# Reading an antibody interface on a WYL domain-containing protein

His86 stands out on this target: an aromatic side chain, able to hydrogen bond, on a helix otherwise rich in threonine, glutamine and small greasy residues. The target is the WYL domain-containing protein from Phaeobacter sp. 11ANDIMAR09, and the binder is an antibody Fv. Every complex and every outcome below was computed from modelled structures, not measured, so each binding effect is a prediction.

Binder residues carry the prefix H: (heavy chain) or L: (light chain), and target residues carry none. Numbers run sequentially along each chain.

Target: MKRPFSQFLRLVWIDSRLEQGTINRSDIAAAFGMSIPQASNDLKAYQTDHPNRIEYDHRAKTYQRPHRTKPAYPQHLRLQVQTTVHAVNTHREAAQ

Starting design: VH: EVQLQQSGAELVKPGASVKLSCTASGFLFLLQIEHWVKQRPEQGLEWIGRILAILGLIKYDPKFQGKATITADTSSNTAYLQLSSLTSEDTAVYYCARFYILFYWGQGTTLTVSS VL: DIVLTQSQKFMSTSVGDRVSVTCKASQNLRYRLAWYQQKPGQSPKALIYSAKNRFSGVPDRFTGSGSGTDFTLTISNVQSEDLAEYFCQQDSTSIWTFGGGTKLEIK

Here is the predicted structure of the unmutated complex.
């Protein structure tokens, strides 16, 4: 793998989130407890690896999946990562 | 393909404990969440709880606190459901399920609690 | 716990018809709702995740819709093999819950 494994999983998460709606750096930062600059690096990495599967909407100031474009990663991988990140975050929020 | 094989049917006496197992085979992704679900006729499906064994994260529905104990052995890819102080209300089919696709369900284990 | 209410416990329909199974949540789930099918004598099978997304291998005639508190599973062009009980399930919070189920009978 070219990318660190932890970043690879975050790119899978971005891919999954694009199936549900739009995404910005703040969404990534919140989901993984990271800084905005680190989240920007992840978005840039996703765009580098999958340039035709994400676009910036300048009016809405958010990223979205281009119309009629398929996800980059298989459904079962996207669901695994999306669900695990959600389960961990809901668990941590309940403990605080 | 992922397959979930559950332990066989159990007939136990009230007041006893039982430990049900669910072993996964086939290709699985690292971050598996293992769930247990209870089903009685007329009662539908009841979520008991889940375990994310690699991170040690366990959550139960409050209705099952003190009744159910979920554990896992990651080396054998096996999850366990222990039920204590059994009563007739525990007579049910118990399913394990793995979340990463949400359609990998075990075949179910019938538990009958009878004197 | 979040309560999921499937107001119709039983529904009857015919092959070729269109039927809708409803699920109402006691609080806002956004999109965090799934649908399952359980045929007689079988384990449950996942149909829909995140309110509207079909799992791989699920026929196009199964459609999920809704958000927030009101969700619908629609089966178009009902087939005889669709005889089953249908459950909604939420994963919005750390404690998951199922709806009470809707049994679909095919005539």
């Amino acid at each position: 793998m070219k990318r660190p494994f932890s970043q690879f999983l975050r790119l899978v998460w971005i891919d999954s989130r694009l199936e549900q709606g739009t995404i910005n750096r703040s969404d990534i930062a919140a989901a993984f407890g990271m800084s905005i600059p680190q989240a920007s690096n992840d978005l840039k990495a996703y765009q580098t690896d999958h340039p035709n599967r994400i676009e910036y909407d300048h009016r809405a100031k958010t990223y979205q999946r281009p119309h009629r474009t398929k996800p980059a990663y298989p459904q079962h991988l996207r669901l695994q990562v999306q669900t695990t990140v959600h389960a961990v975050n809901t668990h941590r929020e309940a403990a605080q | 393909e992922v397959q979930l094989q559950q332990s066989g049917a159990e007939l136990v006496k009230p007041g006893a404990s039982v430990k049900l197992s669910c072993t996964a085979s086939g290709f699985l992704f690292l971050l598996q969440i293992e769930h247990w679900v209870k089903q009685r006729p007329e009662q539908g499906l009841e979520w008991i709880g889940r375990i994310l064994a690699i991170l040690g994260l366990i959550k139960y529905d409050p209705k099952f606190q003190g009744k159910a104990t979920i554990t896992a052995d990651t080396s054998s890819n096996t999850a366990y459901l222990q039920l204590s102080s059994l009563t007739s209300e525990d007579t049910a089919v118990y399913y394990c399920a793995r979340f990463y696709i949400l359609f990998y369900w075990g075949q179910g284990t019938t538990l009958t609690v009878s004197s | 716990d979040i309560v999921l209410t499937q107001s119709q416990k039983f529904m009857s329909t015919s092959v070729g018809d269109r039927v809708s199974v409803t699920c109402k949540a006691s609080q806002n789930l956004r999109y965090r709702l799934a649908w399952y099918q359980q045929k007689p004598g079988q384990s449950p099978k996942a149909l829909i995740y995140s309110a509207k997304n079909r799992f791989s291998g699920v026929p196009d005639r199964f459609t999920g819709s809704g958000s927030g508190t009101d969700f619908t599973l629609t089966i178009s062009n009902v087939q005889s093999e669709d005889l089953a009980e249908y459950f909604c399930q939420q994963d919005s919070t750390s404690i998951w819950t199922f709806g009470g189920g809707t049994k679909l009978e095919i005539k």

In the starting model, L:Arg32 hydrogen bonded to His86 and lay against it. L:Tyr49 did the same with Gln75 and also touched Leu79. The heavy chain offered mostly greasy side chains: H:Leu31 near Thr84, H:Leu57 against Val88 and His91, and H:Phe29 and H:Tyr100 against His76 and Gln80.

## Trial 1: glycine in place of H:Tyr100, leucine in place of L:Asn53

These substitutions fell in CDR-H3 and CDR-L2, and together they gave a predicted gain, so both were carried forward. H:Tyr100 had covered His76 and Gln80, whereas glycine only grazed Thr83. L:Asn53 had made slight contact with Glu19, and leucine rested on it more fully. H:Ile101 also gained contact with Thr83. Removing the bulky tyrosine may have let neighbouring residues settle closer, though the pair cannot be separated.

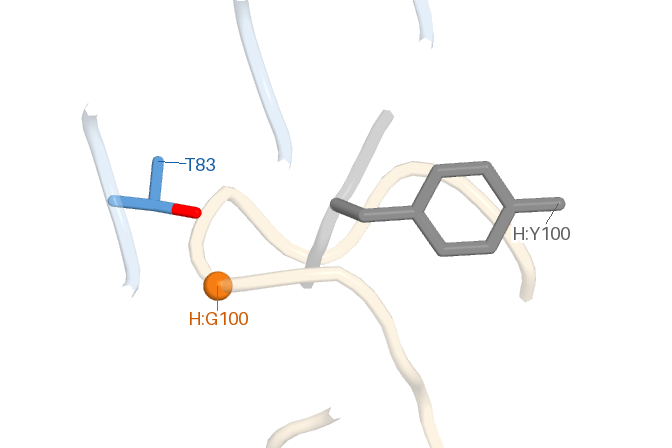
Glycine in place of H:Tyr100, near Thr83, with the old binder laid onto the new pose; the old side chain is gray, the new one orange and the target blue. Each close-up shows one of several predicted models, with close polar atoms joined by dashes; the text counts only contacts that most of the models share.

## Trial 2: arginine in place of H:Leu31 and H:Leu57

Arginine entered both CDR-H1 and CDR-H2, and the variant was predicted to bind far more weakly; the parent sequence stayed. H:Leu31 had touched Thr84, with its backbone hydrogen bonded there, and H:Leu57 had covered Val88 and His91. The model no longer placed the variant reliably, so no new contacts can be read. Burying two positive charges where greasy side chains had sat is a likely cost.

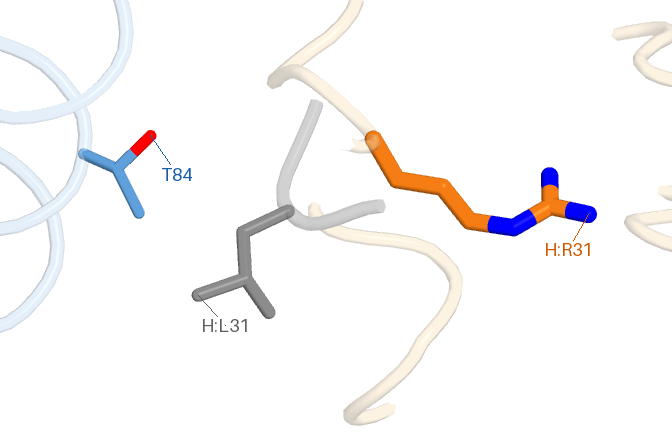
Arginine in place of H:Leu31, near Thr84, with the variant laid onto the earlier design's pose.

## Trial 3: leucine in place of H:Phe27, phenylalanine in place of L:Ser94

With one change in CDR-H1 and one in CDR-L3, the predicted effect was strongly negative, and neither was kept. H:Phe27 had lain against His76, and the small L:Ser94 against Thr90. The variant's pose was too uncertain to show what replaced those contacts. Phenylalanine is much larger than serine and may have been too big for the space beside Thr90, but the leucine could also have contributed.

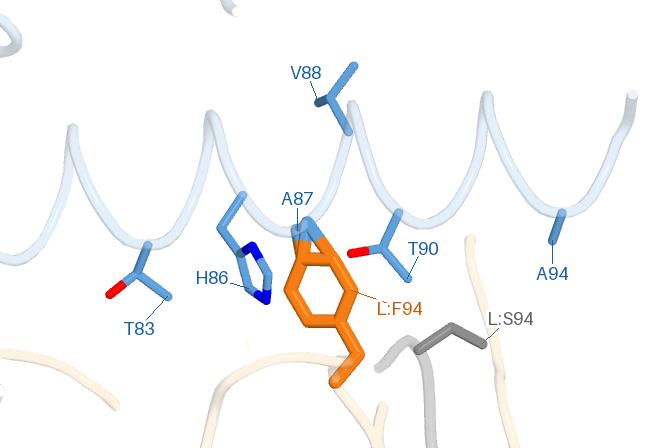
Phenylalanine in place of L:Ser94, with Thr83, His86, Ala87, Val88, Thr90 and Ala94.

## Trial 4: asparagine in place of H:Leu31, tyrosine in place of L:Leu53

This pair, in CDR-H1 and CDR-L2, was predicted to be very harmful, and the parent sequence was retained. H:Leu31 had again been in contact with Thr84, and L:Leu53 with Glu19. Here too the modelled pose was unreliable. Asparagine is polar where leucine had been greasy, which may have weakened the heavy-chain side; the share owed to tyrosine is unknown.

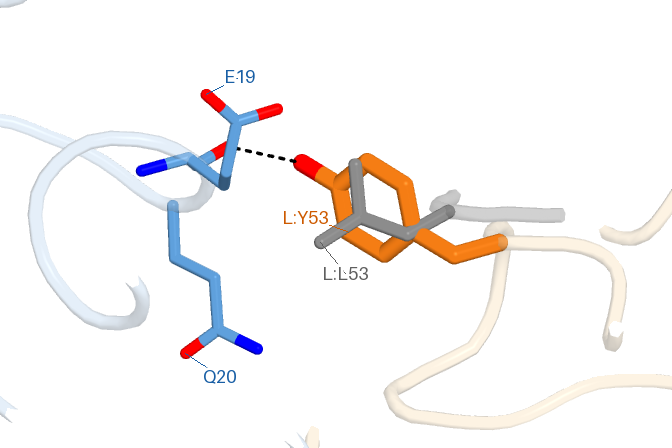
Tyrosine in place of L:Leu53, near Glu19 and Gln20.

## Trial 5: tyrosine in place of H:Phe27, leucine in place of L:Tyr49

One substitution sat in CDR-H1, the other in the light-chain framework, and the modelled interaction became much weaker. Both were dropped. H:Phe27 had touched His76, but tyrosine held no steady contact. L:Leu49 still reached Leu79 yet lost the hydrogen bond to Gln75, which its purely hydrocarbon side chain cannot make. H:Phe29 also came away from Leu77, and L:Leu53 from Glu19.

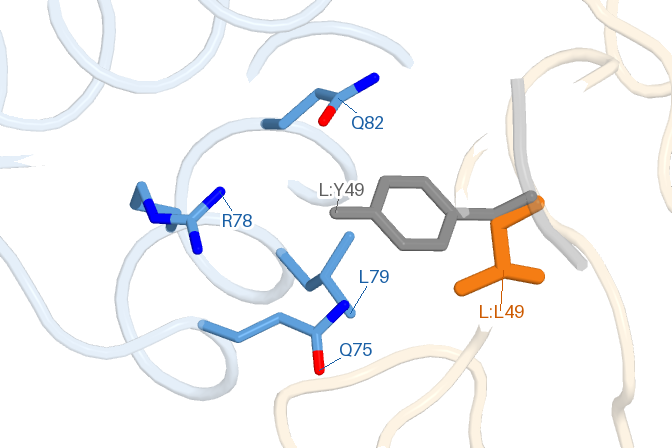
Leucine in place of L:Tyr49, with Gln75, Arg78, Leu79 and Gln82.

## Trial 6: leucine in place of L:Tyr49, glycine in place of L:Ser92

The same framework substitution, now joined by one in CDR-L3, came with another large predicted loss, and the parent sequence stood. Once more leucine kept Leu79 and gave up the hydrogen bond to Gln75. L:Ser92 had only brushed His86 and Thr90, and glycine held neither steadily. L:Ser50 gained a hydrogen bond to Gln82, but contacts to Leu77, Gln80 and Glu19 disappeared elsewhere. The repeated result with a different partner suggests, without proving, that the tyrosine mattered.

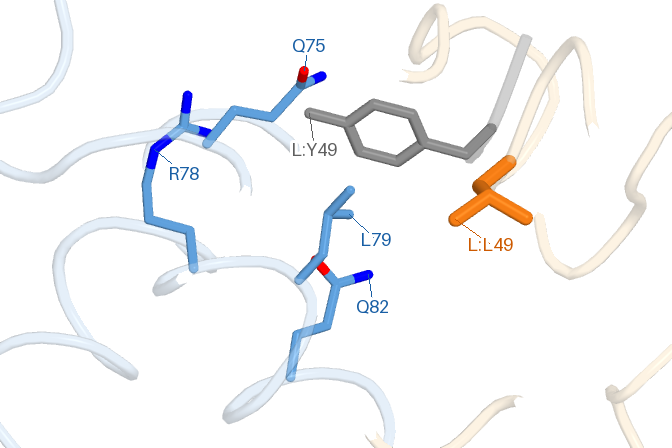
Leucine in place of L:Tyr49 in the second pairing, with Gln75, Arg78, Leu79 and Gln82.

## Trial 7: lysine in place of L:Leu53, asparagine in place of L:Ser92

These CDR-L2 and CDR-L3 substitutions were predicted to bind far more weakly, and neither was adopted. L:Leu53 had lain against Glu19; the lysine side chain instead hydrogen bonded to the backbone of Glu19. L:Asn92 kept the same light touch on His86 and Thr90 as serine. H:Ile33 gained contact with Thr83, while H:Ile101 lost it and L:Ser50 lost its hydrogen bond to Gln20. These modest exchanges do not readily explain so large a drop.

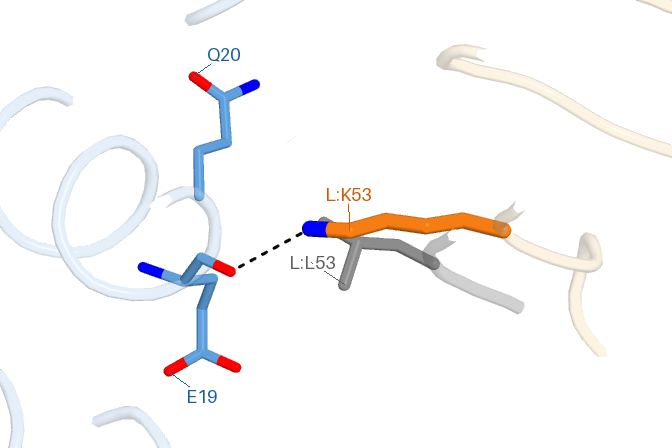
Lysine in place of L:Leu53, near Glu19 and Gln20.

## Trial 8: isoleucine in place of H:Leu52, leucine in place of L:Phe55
========================================================================
§ Activity: A single integer is the expected output: the number of lines in the data that include the word "variant".

§ Response area: 3